Many people also find it helpful to focus on everything they have to be grateful for. Do you know where you're going to sleep tonight? You're better off than millions of Americans. Know where your next meal is coming from? There are literally a billion people in the world who can't say the same thing. Make a gratitude list and focus on the simple pleasures you enjoy.
7. Get Creative
Creative endeavors make it easy to keep your mind active. Writing, drawing, painting, wood working, knitting, crocheting – your options are practically limitless. And with the internet, finding a class takes only a few minutes. For example, you'll find literally thousands of videos on YouTube for all of the creative activities listed above. And don't forget your local community center or college, both of which usually offer reduced rates for seniors – and sometimes you'll pay nothing at all.
8. Get Your 40 Winks Every Night
Sleep is when your body repairs itself. Lack of sleep may cause memory problems, depression, irritability, and raise your risk of falling. Unfortunately, people often find sleeping more difficult as they get older. There are many reasons – life is no longer regimented as it was before retirement, medications often have sleep-related side effects, stress and worry may inhibit sleep.
You can improve your chance of getting a good night's sleep by:
- Using your bedroom only for sleep and sex
- Going to sleep and waking at the same time every day
- Not taking a nap after 3 or 4 PM
- Create a bedtime routine that you follow every night, such as taking a bath, reading a book, or writing in your journal
- Meditating or following another relaxation technique
- Turning off electronic devices – including phones, TVs, tablets, and computers – at least an hour before bed
- Keeping your bedroom at a comfortable temperature and the lights relatively low
- Avoiding caffeine and large meals late in the day
Your goal is to get 7 to 9 hours of restful sleep each night. Plan to start your bedtime routine at least an hour before you want to fall asleep. If you lie in bed for 15 to 20 minutes and still can't sleep, move to a chair. Try journaling or reading until you feel drowsy enough to sleep.
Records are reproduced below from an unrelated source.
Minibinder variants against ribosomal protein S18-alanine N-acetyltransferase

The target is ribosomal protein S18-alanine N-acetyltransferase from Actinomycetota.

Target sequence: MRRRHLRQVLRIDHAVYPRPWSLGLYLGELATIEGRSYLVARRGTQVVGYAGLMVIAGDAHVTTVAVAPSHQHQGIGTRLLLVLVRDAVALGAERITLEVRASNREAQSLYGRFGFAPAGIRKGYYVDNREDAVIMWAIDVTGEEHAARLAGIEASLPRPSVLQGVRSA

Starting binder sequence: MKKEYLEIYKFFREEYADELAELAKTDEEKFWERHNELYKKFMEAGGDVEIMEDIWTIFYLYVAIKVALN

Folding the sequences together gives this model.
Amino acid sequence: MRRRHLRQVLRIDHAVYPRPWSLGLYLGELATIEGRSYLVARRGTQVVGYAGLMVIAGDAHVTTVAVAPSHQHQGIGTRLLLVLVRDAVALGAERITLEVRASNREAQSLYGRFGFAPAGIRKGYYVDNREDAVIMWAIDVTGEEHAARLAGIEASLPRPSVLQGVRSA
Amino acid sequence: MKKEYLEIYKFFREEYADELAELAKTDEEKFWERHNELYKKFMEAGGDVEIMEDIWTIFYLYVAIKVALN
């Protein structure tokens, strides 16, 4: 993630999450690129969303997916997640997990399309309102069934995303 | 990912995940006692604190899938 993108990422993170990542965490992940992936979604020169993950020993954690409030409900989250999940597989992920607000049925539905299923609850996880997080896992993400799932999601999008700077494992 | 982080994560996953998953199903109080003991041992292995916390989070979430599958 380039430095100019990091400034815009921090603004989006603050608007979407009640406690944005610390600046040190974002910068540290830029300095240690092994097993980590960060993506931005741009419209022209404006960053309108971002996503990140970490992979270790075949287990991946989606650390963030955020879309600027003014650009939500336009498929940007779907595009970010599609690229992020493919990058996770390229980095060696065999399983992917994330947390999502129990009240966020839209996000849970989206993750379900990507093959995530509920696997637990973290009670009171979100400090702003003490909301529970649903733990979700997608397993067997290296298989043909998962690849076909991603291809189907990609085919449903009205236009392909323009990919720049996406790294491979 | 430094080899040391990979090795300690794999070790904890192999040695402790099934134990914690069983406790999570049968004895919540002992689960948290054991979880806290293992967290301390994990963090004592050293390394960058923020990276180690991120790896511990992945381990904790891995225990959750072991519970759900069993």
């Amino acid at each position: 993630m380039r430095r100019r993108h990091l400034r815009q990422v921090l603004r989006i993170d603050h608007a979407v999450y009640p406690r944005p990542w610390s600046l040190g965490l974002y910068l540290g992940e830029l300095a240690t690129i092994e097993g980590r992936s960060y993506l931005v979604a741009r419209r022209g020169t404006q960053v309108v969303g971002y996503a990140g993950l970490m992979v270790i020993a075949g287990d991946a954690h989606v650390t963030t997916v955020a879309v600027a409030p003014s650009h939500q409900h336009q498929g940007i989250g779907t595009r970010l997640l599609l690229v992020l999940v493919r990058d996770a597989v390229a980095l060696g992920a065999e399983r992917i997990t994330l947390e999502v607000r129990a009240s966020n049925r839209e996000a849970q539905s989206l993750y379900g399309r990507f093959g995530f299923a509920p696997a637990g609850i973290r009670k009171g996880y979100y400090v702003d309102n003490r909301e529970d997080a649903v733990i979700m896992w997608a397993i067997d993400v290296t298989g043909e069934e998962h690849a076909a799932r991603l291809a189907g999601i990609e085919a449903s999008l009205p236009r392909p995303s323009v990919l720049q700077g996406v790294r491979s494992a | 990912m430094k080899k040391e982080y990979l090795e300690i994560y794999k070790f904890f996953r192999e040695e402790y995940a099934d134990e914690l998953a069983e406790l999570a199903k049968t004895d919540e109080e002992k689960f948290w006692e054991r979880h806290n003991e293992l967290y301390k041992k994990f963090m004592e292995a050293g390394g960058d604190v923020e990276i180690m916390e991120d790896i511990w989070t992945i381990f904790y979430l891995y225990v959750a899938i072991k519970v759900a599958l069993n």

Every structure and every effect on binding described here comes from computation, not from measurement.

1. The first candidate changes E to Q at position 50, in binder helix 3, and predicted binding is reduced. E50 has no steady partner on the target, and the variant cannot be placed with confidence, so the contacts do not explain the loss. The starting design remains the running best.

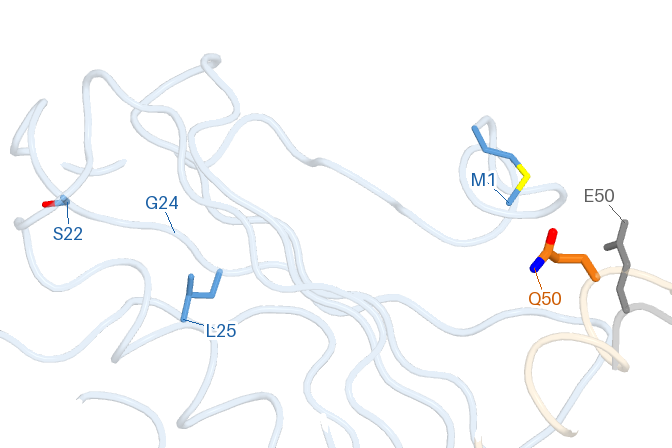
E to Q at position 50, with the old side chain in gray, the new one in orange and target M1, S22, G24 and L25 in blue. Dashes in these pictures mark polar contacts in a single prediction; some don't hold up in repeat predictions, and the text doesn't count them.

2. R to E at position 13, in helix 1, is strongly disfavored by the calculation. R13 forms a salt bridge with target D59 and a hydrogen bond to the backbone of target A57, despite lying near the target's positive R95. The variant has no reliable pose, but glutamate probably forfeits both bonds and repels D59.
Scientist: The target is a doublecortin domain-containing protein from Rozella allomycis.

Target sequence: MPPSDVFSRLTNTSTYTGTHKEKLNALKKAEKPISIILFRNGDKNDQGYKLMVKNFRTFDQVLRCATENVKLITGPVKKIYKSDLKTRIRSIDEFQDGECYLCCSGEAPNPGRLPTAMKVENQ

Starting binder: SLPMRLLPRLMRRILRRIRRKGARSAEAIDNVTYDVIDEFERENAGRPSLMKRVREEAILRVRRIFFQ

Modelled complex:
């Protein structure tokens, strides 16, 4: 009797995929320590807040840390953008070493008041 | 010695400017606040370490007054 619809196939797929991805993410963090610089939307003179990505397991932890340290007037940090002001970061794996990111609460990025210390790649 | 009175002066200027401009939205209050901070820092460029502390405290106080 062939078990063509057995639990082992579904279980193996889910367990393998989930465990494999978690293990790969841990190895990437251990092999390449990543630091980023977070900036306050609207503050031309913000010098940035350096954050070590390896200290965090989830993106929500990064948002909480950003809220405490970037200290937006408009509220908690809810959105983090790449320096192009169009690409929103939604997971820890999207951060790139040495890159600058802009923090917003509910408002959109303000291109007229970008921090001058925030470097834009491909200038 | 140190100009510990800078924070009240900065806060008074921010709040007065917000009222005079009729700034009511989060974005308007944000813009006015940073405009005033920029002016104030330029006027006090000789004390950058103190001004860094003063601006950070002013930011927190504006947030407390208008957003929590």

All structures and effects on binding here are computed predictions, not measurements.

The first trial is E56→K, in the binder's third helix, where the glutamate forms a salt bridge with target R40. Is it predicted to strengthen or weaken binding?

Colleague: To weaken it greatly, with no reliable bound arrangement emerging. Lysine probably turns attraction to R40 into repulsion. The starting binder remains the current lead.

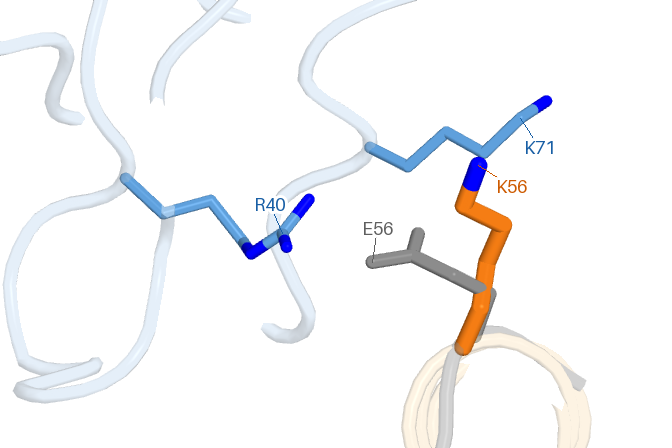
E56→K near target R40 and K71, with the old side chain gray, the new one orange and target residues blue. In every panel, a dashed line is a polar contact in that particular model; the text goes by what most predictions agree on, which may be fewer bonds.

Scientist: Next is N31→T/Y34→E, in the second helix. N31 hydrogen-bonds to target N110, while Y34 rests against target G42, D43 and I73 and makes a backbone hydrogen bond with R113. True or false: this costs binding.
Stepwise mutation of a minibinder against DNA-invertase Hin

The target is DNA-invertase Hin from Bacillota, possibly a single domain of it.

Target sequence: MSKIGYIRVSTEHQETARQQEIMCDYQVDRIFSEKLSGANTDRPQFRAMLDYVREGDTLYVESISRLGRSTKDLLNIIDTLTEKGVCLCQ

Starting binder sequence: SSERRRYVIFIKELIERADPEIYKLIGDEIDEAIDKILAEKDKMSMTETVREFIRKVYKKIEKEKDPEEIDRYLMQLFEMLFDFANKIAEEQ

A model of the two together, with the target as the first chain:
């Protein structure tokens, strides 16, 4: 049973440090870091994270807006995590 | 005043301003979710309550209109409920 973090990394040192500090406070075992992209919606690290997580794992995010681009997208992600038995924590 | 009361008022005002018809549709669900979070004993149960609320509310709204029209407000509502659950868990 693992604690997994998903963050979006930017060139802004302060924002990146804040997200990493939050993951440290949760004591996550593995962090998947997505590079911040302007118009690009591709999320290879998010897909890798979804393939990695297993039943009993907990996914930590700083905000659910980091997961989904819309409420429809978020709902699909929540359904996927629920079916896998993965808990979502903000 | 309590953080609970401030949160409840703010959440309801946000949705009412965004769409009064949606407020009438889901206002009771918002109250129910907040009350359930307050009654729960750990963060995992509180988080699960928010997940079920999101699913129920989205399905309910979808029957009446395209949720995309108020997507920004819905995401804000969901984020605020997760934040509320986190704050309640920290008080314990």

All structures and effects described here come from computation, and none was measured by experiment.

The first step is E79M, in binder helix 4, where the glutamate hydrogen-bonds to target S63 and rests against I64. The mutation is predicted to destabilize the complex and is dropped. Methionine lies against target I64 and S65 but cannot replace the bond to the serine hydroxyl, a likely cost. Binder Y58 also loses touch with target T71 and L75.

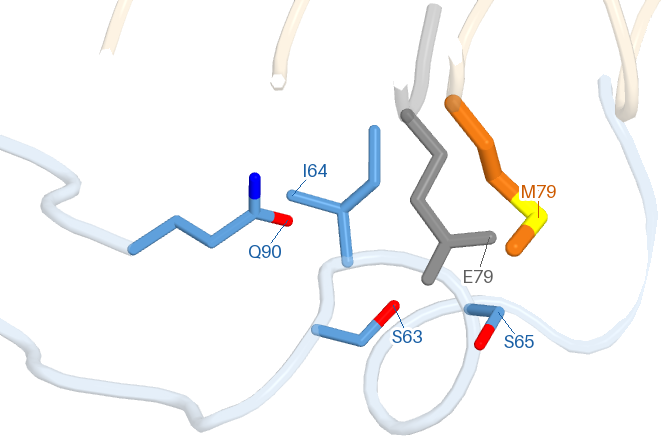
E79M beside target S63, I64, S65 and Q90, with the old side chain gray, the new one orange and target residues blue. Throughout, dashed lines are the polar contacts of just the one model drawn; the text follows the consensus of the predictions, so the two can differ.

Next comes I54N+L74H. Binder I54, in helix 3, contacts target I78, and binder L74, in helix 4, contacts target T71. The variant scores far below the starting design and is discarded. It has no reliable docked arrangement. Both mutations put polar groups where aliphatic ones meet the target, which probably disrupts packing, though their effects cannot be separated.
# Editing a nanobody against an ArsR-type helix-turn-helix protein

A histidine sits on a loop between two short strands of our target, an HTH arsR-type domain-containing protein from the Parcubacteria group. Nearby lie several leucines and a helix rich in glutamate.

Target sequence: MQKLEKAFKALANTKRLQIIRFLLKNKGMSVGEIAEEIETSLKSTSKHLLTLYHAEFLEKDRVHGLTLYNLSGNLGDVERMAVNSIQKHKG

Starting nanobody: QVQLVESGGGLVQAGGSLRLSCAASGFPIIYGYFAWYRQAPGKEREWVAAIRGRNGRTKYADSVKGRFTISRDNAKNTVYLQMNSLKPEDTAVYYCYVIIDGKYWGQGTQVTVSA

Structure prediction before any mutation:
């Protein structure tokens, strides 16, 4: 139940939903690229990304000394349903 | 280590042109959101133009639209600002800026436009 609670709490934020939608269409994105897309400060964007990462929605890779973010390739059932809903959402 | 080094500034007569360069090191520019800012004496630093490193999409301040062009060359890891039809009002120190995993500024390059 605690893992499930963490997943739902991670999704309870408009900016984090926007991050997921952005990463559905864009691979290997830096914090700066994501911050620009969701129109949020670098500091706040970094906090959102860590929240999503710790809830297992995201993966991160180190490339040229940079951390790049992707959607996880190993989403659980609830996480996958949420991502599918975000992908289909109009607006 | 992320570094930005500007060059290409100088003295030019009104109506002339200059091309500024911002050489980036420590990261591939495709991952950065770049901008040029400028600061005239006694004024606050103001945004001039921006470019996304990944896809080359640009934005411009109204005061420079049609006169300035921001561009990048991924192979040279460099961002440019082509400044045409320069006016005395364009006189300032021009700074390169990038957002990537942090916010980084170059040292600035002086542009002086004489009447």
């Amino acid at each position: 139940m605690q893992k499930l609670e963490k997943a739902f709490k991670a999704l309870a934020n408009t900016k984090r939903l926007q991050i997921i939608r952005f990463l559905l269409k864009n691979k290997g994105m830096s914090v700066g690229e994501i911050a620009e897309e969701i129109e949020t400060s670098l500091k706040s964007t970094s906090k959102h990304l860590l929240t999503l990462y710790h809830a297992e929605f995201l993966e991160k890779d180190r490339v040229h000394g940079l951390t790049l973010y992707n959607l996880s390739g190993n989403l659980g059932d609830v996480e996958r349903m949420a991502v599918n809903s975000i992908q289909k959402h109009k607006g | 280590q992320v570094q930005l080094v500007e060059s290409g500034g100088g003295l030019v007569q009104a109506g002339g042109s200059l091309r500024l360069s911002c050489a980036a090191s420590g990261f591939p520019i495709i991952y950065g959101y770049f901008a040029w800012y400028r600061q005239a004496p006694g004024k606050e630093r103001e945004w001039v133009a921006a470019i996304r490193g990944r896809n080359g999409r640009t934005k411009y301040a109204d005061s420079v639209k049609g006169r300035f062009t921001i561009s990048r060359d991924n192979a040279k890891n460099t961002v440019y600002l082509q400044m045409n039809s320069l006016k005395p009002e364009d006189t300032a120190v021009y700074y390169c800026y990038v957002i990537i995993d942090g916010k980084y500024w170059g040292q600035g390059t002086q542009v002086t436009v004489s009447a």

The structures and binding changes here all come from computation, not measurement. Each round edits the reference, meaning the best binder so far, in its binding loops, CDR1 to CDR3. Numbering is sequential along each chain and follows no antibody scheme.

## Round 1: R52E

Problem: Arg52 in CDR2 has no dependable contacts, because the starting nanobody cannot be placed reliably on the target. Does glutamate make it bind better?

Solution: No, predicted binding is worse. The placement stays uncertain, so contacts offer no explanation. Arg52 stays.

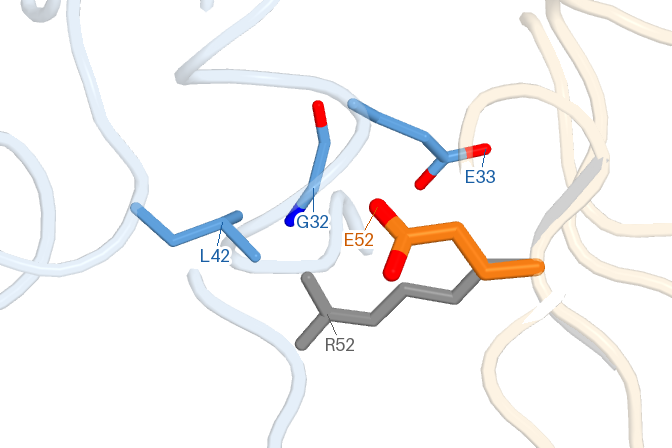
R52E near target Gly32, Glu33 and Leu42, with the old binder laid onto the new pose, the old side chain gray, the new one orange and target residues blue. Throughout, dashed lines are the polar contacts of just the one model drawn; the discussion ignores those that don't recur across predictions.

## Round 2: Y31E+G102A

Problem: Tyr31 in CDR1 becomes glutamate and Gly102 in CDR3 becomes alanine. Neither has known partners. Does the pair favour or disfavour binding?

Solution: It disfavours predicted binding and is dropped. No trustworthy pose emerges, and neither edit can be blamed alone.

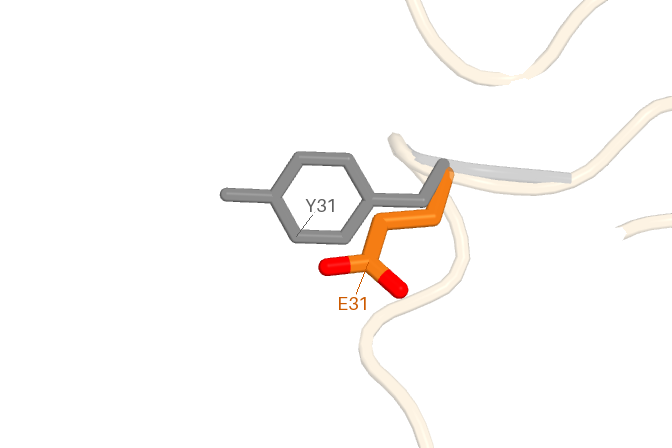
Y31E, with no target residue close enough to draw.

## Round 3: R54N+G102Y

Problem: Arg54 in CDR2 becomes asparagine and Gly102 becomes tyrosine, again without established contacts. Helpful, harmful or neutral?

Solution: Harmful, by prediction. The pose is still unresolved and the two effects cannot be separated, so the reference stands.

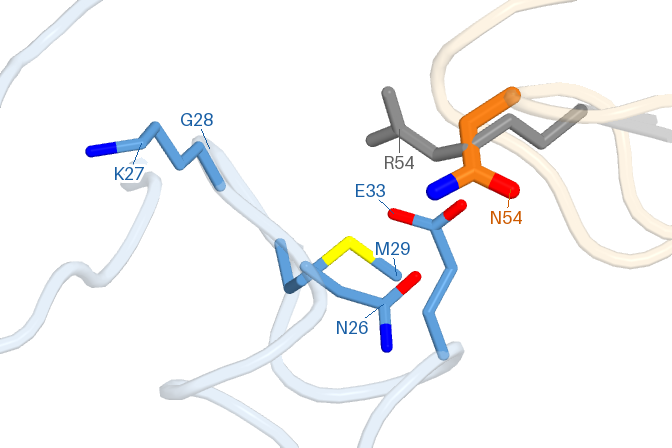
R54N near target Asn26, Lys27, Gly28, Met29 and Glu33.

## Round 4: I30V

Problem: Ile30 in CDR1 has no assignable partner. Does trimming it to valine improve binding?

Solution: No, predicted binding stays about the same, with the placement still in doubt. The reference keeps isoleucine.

Do Games That Claim to Boost Memory Actually Help?
We read a lot about online games that can make you smarter, boost memory, and similar claims. But do they really help?
Unfortunately, there's no evidence to show that playing games on your phone or other device increases brain health.
This doesn't mean that you shouldn't play games on your favorite device. If you enjoy them, it could be a way for you to relax and destress. But don't assume that these games will keep your mind young. It's also important you don't spend too much time on them, since we've already discussed the importance of physical activity.
If you're worried about declining cognitive function, talk to your doctor right away. It could be something as simple as changing your medication. And always talk to your primary care doctor before starting a new diet or exercise program.